1.2.2 Modeling Process
- Create a 40×40mm square sketch in FreeCAD
- Generate a 3D box using padding and shell operations
- Sketch a Ø30mm circle as the coin boundary
- Apply 2mm extrusion to create the base structure
- Import FabLab logo in SVG format and convert to 3D path
- Adjust logo dimensions through scaling and extrusion
- Create relief effect using Pocket/Pad tools
1.2.3 STL Export
The complete mold with integrated sprue was exported as an STL file for 3D printing.
1.3. 3D Printing the Master Model
1.3.1 Printing Parameters
• Printer: Bambu Lab A1 mini
• Layer height: 0.2mm
• Infill density: 100%
• Material: Yellow PLA
1.3.2 Post-processing
The surface was sanded with fine grit sandpaper to eliminate layer lines. Critical details were cleaned with a brush and coated with glossy spray for enhanced finish.
1.4. Silicone Mold Fabrication
1.4.1 Silicone Preparation
RTV-2 silicone (10:1 mixing ratio) was degassed and poured into the containment frame.
1.4.2 Curing Process
12-hour room temperature curing with vibration isolation.
1.4.3 Demolding
The master model was carefully removed after complete curing. The mold showed intact patterns without significant air bubbles.
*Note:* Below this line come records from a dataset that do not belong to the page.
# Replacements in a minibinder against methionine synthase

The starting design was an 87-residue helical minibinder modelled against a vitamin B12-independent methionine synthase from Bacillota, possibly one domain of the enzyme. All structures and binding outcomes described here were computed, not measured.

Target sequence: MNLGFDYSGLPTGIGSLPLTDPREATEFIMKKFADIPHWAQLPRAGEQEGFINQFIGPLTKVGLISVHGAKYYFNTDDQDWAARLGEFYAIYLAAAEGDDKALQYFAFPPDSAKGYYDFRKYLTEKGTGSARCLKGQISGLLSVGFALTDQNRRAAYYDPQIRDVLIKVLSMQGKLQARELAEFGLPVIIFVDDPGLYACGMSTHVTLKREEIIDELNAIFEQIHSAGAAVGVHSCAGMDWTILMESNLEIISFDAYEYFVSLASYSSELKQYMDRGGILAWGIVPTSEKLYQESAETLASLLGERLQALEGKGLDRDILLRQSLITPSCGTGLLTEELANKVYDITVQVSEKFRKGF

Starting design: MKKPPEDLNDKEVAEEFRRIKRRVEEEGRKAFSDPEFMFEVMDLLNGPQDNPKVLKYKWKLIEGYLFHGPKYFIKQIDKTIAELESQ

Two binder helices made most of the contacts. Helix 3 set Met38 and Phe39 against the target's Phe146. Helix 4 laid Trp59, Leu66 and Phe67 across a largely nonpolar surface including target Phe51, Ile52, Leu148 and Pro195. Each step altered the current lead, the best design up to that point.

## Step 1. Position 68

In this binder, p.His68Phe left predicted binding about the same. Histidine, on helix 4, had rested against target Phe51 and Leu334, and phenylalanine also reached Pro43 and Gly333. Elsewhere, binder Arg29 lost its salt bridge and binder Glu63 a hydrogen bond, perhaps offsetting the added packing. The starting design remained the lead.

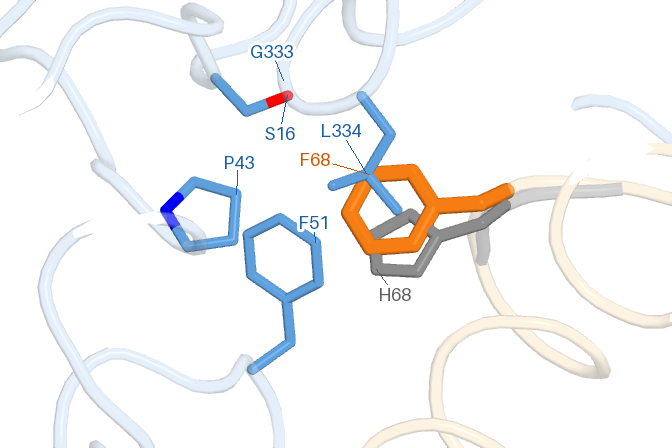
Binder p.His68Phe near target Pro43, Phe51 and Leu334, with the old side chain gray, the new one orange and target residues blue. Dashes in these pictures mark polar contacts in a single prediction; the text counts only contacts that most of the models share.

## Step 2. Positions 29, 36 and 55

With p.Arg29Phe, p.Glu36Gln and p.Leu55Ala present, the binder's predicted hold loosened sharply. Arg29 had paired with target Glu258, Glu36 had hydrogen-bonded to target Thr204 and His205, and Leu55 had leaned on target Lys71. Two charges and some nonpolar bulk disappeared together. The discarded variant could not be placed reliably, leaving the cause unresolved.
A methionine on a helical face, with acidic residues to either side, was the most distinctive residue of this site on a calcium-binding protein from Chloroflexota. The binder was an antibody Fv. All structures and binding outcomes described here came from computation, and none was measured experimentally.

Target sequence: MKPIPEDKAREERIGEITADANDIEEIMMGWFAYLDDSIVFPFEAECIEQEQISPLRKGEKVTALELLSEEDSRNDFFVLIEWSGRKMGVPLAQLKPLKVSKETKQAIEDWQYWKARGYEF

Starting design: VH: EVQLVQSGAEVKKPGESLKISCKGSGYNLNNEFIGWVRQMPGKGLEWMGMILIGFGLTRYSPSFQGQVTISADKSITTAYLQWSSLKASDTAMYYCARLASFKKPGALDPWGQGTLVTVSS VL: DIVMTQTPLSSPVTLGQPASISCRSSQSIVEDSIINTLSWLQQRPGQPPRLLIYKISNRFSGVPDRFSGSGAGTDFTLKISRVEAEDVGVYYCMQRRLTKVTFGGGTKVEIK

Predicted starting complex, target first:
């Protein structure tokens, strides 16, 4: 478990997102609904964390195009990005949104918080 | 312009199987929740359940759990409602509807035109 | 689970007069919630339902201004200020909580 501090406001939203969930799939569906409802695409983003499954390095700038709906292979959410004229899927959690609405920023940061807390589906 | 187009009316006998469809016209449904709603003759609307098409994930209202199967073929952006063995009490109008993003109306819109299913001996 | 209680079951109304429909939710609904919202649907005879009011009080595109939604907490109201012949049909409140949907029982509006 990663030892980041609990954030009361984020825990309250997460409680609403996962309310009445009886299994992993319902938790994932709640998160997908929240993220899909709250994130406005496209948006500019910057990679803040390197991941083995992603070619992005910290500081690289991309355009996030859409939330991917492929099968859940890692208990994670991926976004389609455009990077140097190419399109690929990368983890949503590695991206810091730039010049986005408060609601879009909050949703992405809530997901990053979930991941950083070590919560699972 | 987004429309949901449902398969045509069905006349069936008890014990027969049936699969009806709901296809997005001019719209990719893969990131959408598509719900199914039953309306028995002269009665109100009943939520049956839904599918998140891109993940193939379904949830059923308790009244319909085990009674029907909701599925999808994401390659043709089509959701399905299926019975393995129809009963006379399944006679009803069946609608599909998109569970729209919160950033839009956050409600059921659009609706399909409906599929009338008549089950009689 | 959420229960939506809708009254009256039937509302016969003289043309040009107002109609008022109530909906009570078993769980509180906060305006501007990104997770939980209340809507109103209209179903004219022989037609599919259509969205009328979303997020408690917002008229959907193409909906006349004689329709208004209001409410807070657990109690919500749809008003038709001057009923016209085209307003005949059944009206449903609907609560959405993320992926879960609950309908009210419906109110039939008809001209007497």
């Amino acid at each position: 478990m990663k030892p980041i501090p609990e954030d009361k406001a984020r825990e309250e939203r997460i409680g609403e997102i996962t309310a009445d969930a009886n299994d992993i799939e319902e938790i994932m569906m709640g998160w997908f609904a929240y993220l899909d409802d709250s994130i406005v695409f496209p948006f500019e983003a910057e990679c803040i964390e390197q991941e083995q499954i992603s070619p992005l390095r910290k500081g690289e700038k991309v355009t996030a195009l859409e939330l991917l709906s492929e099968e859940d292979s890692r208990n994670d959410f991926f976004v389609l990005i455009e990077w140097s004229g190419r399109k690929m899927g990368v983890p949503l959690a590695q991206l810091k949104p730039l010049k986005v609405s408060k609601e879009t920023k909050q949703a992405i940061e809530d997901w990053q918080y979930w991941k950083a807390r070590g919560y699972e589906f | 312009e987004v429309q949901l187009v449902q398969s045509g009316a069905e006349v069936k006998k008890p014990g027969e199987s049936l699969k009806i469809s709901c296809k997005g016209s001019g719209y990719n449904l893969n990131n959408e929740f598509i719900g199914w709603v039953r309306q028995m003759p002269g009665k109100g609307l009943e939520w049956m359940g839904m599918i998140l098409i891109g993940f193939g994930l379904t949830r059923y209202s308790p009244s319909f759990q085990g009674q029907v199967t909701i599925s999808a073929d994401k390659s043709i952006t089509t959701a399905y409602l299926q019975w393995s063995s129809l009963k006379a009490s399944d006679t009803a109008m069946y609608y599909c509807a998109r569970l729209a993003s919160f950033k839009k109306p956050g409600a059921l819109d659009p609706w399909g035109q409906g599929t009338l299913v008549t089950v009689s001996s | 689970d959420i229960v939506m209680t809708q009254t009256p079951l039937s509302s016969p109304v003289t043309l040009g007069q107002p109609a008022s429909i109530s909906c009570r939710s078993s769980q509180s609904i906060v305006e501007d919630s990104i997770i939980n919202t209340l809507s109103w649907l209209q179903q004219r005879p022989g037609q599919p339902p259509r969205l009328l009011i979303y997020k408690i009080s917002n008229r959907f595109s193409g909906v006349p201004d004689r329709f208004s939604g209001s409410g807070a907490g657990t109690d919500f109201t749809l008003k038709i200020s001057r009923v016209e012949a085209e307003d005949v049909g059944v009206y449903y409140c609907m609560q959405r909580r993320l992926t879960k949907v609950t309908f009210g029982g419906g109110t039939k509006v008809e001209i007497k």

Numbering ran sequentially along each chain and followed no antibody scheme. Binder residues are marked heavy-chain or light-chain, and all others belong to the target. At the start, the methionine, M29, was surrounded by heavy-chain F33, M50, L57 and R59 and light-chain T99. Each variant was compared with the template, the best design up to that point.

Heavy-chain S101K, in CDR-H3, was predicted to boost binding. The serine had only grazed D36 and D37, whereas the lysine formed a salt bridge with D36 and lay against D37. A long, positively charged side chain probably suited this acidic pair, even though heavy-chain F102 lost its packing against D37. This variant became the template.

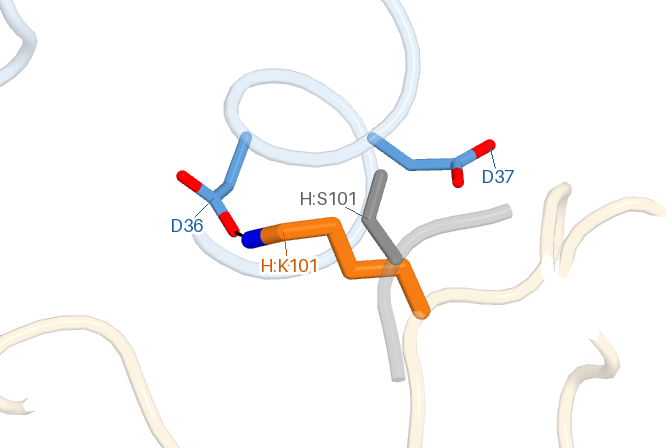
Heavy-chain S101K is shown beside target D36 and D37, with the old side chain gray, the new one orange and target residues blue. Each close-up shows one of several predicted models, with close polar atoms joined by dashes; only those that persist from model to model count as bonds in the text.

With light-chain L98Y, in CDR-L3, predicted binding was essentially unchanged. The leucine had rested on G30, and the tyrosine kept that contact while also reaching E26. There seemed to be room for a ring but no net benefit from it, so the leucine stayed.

1.5. Resin Casting (Epoxy)
1.5.1 Material Preparation
Transparent epoxy resin (1:1 volume ratio) was mixed thoroughly for 1 minute.
1.5.2 Mold Filling
The mixture was poured through the sprue using controlled flow.
1.5.3 Curing
24-hour ambient curing on a leveled surface.
1.5.4 Final Result
The resin coin retained design details though slight surface imperfections from 3D printing remained visible.
6. Tin Alloy Casting
1.6.1 Metal Preparation
Tin was melted in a 100°C water bath with continuous stirring.
1.6.2 Injection Process
Molten tin was injected into the mold using a syringe.
1.6.3 Rapid Cooling
5-minute quenching in cold water ensured complete solidification.
1.6.4 Final Product
The metal casting replicated the design accurately, with surface texture limitations inherited from the 3D printed master.